:: Work instruction ::
When the line with "A lone arginine" is reached, include it and stop; before that, copy each line of the listing exactly from the first.

Top of Input data

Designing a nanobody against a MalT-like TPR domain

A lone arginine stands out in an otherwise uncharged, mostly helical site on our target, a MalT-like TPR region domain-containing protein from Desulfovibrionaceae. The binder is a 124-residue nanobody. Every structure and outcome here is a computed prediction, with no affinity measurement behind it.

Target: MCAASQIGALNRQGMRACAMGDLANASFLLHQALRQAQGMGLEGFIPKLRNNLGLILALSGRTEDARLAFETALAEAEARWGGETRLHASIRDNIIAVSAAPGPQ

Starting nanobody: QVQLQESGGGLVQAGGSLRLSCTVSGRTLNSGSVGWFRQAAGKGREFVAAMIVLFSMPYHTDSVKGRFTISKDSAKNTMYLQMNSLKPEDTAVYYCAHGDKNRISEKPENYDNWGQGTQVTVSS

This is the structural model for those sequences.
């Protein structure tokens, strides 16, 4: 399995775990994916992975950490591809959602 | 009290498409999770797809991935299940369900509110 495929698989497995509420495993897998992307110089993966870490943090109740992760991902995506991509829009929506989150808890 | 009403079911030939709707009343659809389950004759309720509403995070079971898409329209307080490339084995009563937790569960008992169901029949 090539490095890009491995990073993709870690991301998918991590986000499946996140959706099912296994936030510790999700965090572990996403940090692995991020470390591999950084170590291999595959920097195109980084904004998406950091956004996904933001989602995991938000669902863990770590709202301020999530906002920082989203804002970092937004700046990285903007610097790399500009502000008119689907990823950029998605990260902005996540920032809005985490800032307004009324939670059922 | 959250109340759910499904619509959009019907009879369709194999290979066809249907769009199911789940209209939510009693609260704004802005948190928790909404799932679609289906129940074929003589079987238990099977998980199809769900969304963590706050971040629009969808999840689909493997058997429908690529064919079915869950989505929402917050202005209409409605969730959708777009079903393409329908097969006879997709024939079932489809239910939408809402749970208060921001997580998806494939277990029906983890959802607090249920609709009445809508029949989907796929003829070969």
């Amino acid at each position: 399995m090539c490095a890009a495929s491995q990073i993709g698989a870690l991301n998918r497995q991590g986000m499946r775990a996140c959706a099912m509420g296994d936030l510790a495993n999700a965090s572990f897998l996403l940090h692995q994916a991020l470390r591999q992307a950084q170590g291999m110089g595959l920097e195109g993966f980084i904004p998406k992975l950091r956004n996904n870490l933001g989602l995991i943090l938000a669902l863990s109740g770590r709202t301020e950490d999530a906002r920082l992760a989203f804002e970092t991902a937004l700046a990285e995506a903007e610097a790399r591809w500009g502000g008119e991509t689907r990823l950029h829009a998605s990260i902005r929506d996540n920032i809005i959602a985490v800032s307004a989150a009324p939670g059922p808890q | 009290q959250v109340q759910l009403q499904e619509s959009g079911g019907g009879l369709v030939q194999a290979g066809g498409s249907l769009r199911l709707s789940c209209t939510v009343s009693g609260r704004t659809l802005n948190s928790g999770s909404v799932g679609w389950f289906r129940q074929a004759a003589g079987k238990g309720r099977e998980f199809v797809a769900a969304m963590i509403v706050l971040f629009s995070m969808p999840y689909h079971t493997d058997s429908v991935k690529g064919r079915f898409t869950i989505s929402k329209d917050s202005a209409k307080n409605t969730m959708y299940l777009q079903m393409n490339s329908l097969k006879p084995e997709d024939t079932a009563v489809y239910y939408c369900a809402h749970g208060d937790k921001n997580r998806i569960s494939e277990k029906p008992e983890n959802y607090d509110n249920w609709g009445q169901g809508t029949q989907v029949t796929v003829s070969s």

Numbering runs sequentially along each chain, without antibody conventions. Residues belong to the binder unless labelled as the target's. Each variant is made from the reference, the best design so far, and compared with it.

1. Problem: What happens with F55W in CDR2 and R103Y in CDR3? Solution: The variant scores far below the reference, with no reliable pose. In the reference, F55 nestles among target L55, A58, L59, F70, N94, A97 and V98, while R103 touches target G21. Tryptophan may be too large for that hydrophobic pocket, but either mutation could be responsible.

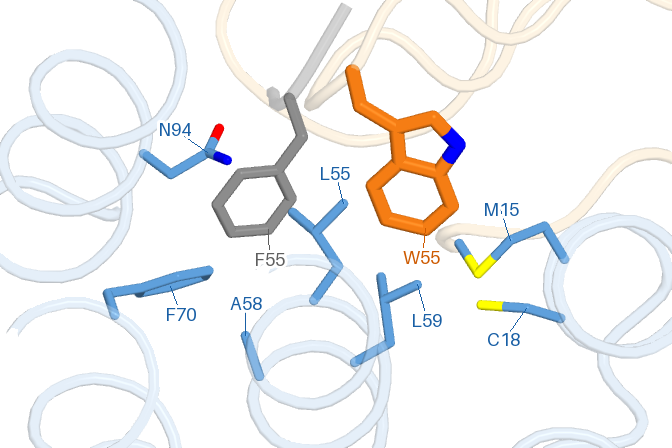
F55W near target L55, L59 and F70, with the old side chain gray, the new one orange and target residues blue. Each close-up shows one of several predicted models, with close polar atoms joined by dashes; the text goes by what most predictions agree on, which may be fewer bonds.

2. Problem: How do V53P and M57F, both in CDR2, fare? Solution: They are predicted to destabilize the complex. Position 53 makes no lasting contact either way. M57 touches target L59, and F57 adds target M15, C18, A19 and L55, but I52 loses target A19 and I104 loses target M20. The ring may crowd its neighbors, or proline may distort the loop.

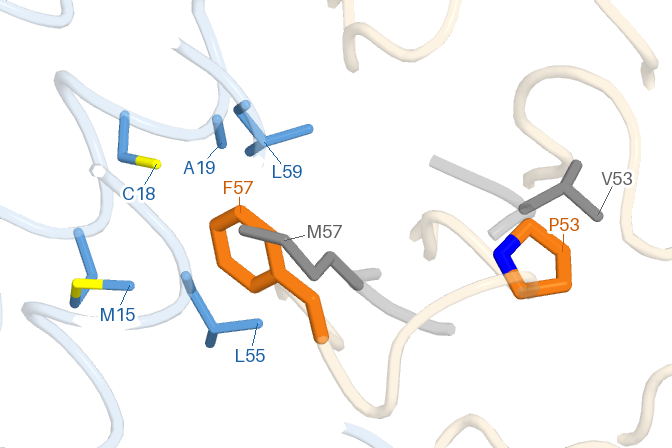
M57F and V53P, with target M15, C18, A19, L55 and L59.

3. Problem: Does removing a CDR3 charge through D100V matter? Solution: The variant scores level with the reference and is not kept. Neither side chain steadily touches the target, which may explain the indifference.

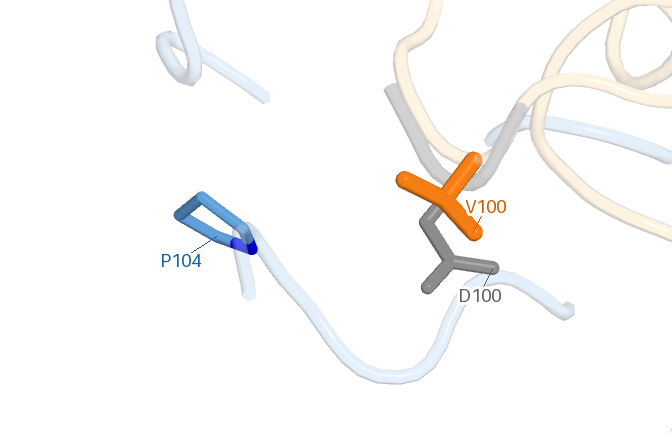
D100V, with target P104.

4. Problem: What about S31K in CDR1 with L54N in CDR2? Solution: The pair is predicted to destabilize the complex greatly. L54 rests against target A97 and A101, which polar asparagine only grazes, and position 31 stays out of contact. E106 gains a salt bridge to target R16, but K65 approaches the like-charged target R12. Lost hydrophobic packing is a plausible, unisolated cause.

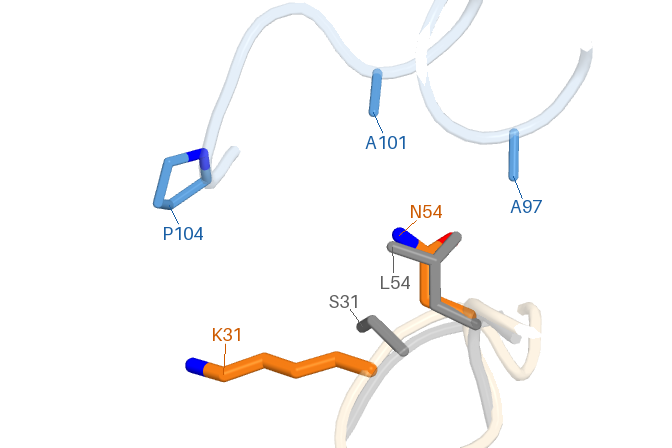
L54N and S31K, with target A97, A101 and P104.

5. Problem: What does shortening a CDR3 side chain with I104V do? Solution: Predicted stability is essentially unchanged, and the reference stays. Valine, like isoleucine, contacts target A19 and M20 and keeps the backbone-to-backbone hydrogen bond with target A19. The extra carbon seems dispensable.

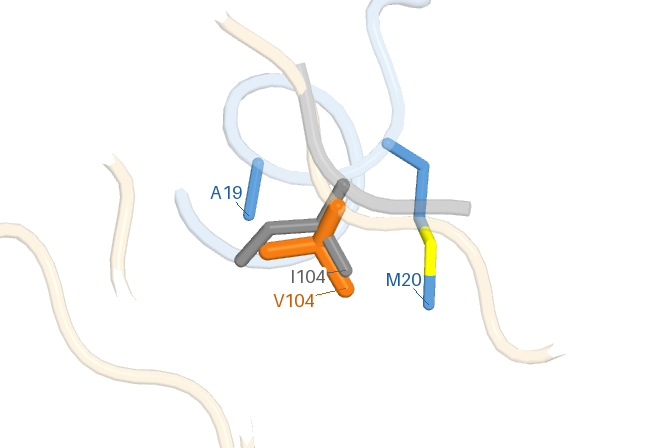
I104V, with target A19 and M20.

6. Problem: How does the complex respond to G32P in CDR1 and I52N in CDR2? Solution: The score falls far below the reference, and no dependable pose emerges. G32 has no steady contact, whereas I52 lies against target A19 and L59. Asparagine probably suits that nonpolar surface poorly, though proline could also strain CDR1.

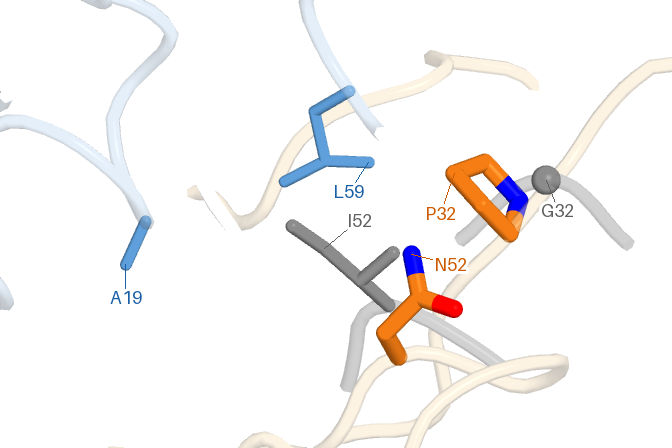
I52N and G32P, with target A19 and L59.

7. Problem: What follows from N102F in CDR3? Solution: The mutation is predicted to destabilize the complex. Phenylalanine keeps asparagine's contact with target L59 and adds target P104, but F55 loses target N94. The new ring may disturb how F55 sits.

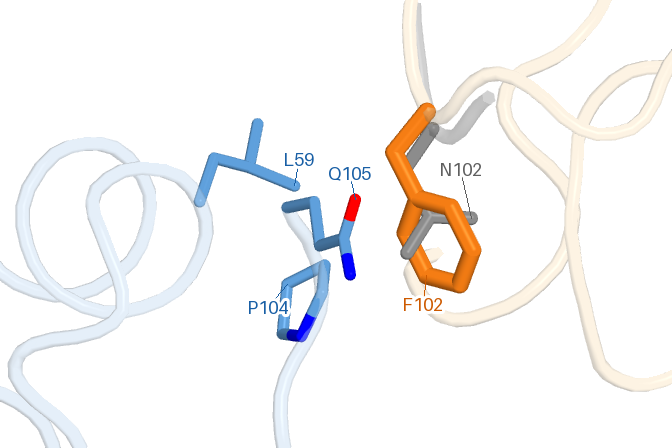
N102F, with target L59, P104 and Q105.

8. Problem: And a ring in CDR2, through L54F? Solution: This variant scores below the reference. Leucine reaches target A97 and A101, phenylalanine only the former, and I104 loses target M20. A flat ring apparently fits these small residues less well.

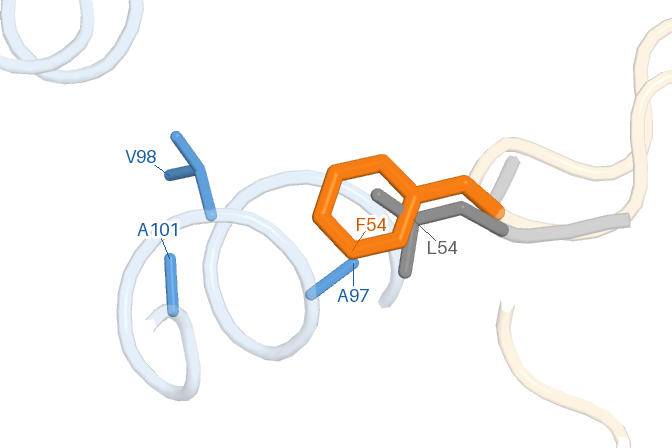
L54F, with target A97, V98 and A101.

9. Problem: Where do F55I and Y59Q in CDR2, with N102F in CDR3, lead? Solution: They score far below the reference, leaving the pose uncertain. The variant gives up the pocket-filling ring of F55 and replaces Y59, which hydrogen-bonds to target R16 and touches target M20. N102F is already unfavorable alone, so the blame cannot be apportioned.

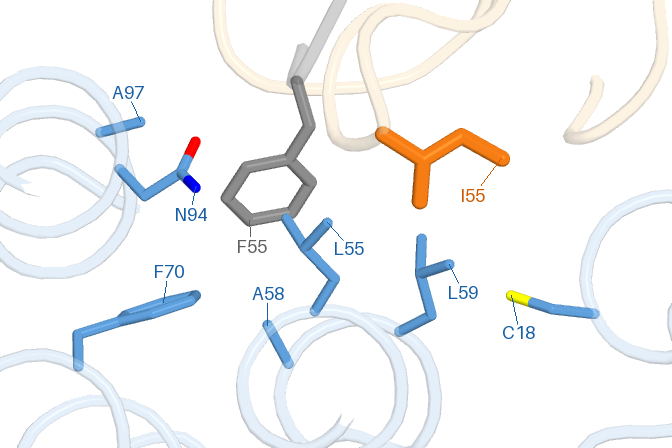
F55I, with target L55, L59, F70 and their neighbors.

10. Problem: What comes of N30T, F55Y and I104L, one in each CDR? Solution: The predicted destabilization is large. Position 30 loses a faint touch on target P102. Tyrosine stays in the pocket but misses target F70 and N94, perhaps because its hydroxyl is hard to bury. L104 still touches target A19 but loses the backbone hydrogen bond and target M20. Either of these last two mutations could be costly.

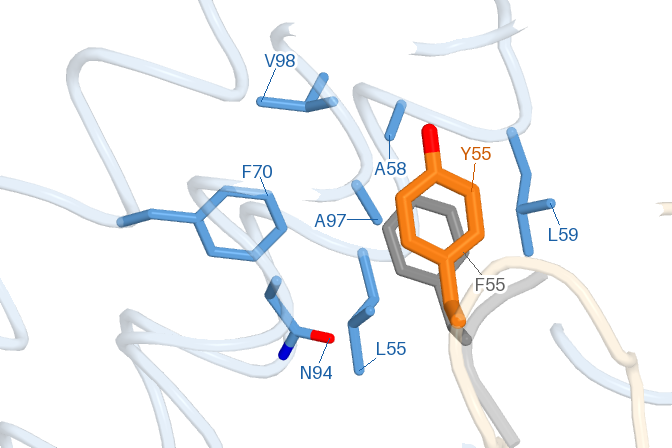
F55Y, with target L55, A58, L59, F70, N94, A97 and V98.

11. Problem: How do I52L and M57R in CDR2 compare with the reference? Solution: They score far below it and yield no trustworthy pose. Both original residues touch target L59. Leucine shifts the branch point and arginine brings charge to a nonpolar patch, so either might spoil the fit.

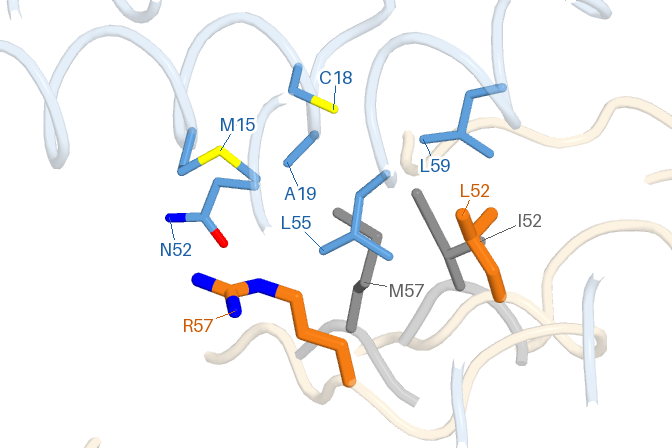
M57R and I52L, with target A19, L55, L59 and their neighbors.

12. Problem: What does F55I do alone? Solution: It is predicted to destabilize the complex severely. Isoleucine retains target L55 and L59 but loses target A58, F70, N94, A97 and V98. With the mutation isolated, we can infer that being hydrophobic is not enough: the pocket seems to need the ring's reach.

Bottom of Input data

:: Written reply ::
Designing a nanobody against a MalT-like TPR domain

A lone arginine stands out in an otherwise uncharged, mostly helical site on our target, a MalT-like TPR region domain-containing protein from Desulfovibrionaceae. The binder is a 124-residue nanobody. Every structure and outcome here is a computed prediction, with no affinity measurement behind it.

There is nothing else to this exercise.